2. Positive Social Interaction.
Research has found that loneliness is as toxic as smoking 15 cigarettes a day. It’s important to create a workplace that promotes frequent and positive interactions among staff members and families. Remind your staff that you are all in this together and working toward a common goal of helping children learn, grow, and thrive. A tool like brightwheel’s communication feature can allow you to quickly message your staff, respond to questions and foster a sense of community.
3. Laughter.
Laughter is also a great tool for addressing stress—it helps to lighten your mood and dissolve anxious energy. Teaching (and young children) can be very funny. Take the time to share stories about the funny things that children do or the humorous things that happened during the day. Put someone in charge of a “Friday Funny” staff email to lighten the mood after a stressful week. It can be really valuable to find laughter and joy in everyday moments.
4. Physical affection
Studies have shown that a 20 second hug with someone you love can alleviate stress. Hugs can decrease your cortisol (stress) levels and increase oxytocin levels. Encourage your staff to go home and hug a loved one or pet after a particularly stressful day.
5. Crying.
Although there is an appropriate time and place to cry in the workplace, crying can be a cathartic release of emotions which enables us to let go of stressors. Sometimes a big cry is all someone needs to process and move on after an upsetting event.
6. Creative Expression.
Creative expression (e.g. painting, writing, dancing) is a powerful way to express one’s emotions and release built up tension in our bodies.
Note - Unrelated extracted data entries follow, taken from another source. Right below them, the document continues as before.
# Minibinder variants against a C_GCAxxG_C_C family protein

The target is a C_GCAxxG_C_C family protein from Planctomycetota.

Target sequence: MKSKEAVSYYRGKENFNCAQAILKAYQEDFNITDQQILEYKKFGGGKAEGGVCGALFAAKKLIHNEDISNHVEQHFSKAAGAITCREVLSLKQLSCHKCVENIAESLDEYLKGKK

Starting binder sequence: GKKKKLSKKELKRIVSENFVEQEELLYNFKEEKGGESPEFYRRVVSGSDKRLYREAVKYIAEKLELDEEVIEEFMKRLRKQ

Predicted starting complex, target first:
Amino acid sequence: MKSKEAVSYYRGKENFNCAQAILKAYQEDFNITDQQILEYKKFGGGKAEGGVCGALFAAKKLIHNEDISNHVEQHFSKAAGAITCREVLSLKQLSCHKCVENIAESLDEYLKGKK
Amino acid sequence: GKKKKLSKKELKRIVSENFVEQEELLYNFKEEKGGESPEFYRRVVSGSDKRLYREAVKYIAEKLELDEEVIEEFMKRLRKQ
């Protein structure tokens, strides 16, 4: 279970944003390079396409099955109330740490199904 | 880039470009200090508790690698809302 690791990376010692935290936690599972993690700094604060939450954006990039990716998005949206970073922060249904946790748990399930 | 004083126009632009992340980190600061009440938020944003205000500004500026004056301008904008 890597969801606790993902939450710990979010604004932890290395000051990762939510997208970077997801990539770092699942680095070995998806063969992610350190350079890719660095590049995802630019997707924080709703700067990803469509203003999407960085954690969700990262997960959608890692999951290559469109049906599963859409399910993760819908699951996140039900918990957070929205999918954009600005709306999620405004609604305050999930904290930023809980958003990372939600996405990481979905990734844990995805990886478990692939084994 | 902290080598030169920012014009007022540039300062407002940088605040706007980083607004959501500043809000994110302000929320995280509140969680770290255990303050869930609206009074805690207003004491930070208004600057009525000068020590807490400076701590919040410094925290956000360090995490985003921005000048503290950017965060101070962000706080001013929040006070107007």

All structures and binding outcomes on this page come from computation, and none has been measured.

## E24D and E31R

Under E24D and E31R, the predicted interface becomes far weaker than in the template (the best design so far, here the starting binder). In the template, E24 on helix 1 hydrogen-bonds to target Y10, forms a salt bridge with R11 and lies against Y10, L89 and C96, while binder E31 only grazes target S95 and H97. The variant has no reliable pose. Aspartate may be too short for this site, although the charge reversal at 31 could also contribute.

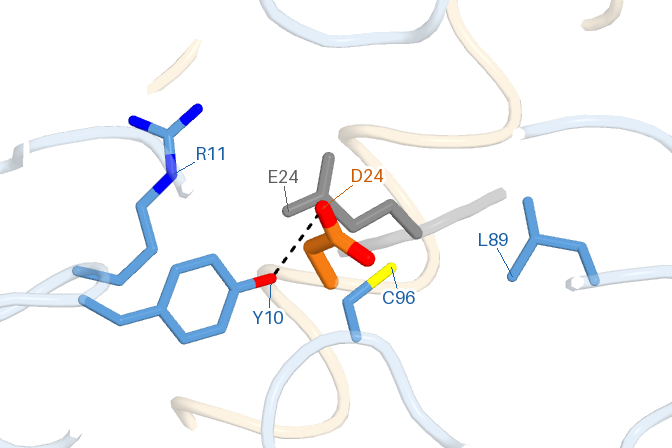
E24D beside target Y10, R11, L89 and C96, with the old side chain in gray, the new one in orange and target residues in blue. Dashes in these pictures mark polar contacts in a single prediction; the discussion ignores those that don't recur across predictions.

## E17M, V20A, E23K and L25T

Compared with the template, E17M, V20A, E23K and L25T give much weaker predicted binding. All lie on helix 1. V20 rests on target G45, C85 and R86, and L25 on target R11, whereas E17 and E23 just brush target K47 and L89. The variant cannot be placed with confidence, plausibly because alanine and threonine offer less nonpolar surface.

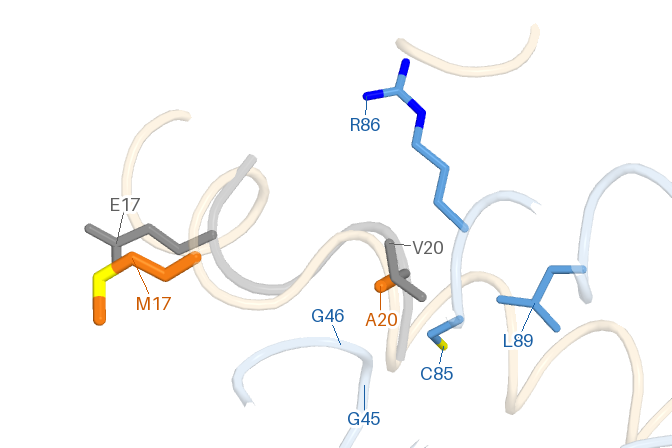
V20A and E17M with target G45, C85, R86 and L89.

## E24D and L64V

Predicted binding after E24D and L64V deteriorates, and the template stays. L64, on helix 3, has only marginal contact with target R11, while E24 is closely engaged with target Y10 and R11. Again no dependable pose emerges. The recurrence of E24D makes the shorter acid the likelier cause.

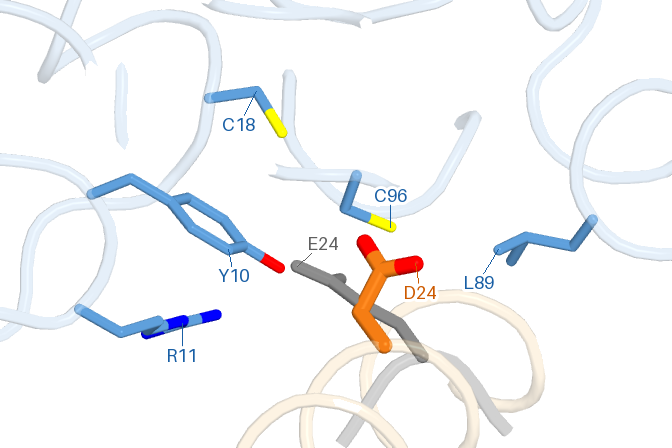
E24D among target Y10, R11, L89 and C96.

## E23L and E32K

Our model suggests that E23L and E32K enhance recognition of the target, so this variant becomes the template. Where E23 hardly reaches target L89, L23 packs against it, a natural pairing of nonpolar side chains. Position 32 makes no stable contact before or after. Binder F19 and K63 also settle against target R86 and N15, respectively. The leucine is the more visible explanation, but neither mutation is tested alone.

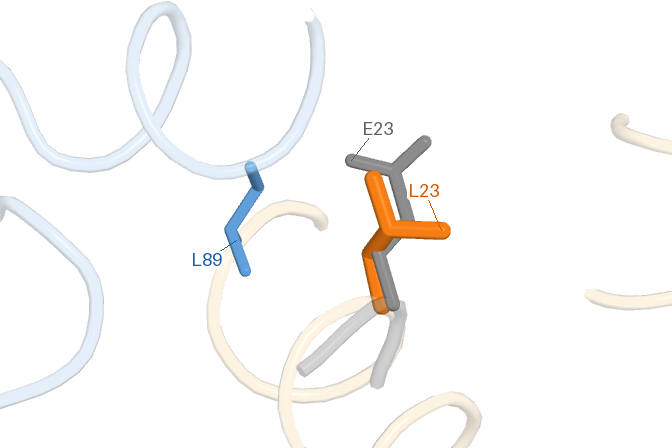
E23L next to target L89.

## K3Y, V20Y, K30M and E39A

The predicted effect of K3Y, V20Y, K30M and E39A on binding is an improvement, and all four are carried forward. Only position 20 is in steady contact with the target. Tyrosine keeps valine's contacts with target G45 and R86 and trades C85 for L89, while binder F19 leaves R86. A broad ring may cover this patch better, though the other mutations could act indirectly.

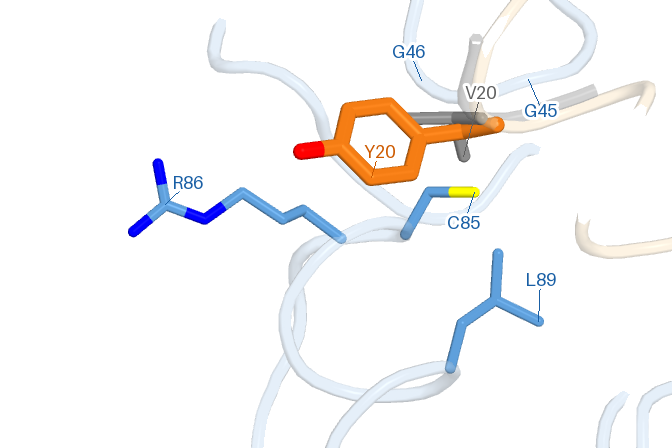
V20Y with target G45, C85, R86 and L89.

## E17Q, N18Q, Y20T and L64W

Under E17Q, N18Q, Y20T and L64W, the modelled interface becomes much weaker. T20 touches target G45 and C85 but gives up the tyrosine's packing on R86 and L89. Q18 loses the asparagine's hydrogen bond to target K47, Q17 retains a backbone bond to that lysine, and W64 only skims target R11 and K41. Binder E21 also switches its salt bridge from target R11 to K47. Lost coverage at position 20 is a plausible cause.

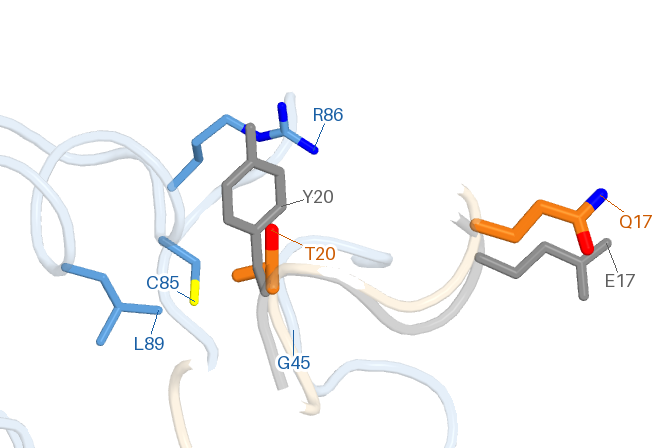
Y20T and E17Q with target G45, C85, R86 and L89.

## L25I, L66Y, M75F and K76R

Maybe you incorporate a daily dance party with your class. Figure out what works best for your program and employees.

FAQs about staff burnout

What is the best way to encourage staff to build relationships but in a professional way?
The way that you, as a director, model professional relationships will help your staff build that skill as well. One idea is to implement frequent professional development days or team-building activities, such as ‘lunch and learn’ meetings, where you provide training on a particular topic or staff members can present on or teach a particular skill to other teachers. Encourage your staff to collaborate with and learn from each other. Solid relationships can still be built in a work-focused environment.
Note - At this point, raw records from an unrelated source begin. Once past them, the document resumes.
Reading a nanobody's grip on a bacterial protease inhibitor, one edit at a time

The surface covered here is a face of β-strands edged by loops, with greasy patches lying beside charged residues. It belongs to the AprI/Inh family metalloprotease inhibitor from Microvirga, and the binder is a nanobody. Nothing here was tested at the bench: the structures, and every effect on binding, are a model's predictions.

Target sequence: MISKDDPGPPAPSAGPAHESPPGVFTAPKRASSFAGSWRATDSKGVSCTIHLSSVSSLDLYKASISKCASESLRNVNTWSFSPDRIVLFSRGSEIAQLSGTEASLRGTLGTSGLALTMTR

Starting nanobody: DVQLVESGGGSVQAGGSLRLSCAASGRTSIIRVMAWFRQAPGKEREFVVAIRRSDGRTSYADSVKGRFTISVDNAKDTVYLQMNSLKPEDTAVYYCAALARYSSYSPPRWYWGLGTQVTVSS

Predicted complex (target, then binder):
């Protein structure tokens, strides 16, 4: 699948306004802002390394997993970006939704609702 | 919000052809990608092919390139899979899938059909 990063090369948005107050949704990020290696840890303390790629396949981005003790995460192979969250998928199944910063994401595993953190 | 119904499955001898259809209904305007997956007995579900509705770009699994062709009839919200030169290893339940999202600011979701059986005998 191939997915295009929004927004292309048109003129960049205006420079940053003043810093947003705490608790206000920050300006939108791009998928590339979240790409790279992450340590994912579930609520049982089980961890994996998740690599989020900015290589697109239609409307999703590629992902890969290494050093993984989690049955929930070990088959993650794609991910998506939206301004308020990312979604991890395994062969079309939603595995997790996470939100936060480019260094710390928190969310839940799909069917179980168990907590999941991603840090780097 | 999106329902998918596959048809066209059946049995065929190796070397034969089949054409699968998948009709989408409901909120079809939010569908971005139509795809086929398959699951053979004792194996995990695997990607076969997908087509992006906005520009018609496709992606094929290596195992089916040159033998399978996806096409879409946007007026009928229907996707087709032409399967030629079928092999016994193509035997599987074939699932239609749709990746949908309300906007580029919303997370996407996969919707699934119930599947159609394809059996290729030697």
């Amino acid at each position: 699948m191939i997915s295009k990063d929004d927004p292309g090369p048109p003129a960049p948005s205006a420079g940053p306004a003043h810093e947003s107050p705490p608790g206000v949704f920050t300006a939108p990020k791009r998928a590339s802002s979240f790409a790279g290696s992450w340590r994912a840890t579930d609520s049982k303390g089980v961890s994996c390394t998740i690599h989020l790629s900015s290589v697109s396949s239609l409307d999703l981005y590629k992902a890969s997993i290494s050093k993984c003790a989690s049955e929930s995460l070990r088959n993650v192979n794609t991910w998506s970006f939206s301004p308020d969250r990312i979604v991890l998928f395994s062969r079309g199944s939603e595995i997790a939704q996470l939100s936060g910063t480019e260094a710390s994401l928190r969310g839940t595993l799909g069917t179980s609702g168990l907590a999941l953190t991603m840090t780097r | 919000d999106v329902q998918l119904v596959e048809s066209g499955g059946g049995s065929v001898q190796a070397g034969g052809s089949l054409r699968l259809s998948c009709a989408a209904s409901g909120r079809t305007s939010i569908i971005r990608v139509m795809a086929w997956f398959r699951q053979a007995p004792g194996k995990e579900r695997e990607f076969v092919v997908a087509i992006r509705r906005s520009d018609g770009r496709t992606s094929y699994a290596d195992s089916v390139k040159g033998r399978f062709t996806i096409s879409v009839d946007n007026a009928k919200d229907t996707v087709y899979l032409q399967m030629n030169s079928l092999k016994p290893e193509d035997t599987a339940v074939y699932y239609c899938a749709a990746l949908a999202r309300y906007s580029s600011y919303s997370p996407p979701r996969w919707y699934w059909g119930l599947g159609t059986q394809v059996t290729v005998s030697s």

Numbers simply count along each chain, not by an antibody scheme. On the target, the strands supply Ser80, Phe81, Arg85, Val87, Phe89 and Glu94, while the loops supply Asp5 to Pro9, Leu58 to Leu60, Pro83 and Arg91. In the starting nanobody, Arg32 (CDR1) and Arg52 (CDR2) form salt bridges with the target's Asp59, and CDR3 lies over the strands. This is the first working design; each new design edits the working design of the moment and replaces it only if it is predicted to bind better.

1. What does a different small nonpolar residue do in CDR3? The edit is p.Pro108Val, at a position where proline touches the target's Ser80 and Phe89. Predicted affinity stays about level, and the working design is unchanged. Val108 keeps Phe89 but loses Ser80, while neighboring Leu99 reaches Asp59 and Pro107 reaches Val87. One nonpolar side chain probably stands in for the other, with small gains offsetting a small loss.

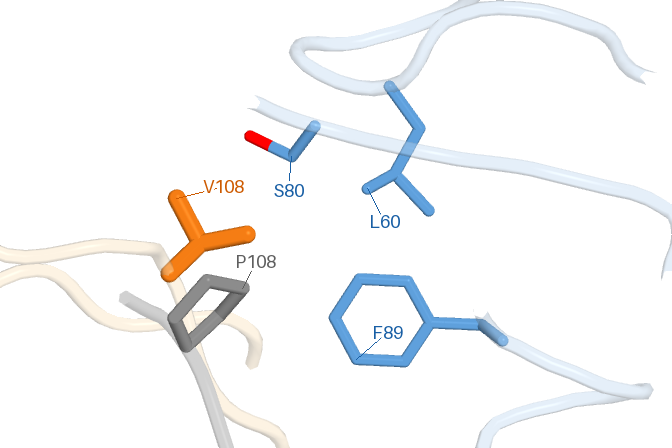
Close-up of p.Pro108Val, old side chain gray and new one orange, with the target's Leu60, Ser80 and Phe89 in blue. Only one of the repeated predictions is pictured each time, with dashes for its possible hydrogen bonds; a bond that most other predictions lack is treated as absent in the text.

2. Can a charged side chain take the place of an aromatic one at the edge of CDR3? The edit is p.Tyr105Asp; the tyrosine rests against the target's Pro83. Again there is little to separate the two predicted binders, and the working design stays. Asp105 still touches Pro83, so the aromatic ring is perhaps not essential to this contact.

How do I know if my staff is experiencing burnout or if it’s a more serious mental health issue?
Experiencing burnout or having a larger mental health issue often go hand in hand and look really similar. It is not up to you to figure out exactly what is going on for your staff. However, it is important to acknowledge it and ask if you can provide any support. It is also helpful if you can point your staff to community resources such as where they can seek therapy.
How do you encourage a teacher to be positive throughout the day to the children, even if they’re having a hard time in their own lives?
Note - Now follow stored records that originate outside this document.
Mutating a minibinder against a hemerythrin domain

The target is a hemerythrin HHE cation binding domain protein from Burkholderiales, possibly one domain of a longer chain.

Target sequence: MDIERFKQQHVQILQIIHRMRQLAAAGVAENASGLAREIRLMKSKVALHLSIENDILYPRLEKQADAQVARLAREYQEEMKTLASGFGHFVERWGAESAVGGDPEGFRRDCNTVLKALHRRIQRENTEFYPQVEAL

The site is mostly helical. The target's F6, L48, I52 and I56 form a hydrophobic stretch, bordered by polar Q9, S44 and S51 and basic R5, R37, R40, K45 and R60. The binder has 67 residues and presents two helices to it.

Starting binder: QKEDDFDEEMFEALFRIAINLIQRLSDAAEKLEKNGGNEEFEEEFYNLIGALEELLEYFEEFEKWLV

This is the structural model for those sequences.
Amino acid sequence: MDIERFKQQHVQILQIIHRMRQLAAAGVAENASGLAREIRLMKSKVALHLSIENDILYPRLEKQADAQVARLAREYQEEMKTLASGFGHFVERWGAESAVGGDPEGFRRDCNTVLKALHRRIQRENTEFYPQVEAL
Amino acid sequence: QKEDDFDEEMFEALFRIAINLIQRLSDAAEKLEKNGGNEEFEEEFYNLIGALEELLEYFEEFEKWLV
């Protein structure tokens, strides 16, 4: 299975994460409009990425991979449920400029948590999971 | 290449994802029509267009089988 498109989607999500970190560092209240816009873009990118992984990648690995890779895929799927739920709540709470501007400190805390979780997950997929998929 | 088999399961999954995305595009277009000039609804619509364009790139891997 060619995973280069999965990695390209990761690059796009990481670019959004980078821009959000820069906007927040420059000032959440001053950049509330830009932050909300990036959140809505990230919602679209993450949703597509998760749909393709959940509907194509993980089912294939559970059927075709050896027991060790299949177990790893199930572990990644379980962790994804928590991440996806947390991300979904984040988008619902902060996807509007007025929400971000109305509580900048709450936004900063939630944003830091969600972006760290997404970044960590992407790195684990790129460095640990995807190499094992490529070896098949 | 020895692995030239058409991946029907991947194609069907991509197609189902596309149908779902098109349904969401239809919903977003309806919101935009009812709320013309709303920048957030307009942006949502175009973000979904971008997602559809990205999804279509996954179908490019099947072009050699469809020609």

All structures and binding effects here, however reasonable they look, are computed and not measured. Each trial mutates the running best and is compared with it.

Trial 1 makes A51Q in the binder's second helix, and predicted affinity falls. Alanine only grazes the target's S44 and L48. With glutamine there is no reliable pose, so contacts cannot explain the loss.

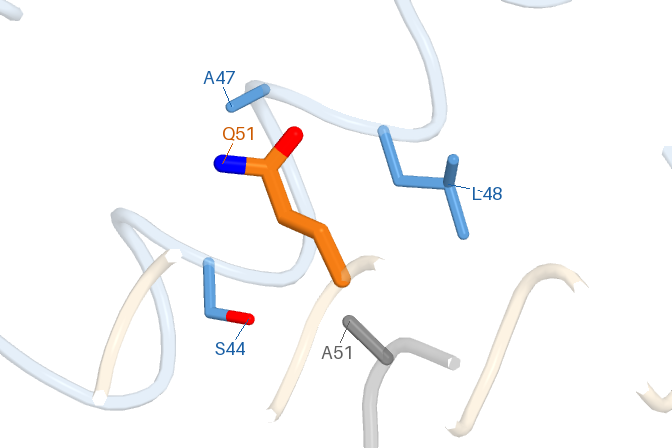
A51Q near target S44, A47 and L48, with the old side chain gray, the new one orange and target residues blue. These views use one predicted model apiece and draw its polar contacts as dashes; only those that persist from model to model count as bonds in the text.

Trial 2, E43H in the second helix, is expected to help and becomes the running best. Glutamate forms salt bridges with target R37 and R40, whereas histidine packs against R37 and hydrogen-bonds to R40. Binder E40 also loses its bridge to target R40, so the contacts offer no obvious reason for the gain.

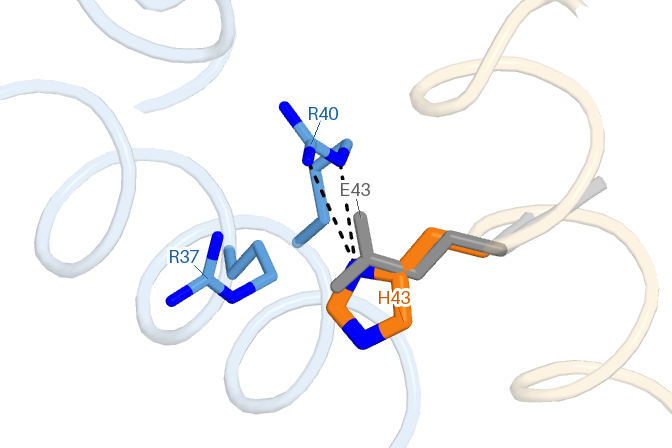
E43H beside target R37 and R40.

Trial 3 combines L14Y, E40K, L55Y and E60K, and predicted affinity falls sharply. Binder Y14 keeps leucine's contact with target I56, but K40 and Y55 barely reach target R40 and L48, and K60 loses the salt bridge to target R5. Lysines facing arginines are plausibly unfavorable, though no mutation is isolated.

If a teacher is struggling with something in their personal life, validate their feelings and let them know you are there to provide support. You could say something like, “I know you’re struggling outside of school. I’m here for you. Let me know if you need to take extra breaks today.” Ask them what support they need to carry out their job duties.

Final thoughts

Teaching is one of the most stressful jobs in the world. It can be especially stressful in an early education setting with children from birth to age 5 who are still developing and growing.
Although early education directors may not be able to change the nature of the job, there are ways you can create a workplace that protects against burnout and prioritizes healthy responses to stress.
Empower your employees by teaching them simple, effective strategies to cope with stress, so they can respond to it in a healthy way and move forward. By recognizing the symptoms of burnout and proactively addressing them, directors can ensure that their program remains a positive and productive environment for both staff and children.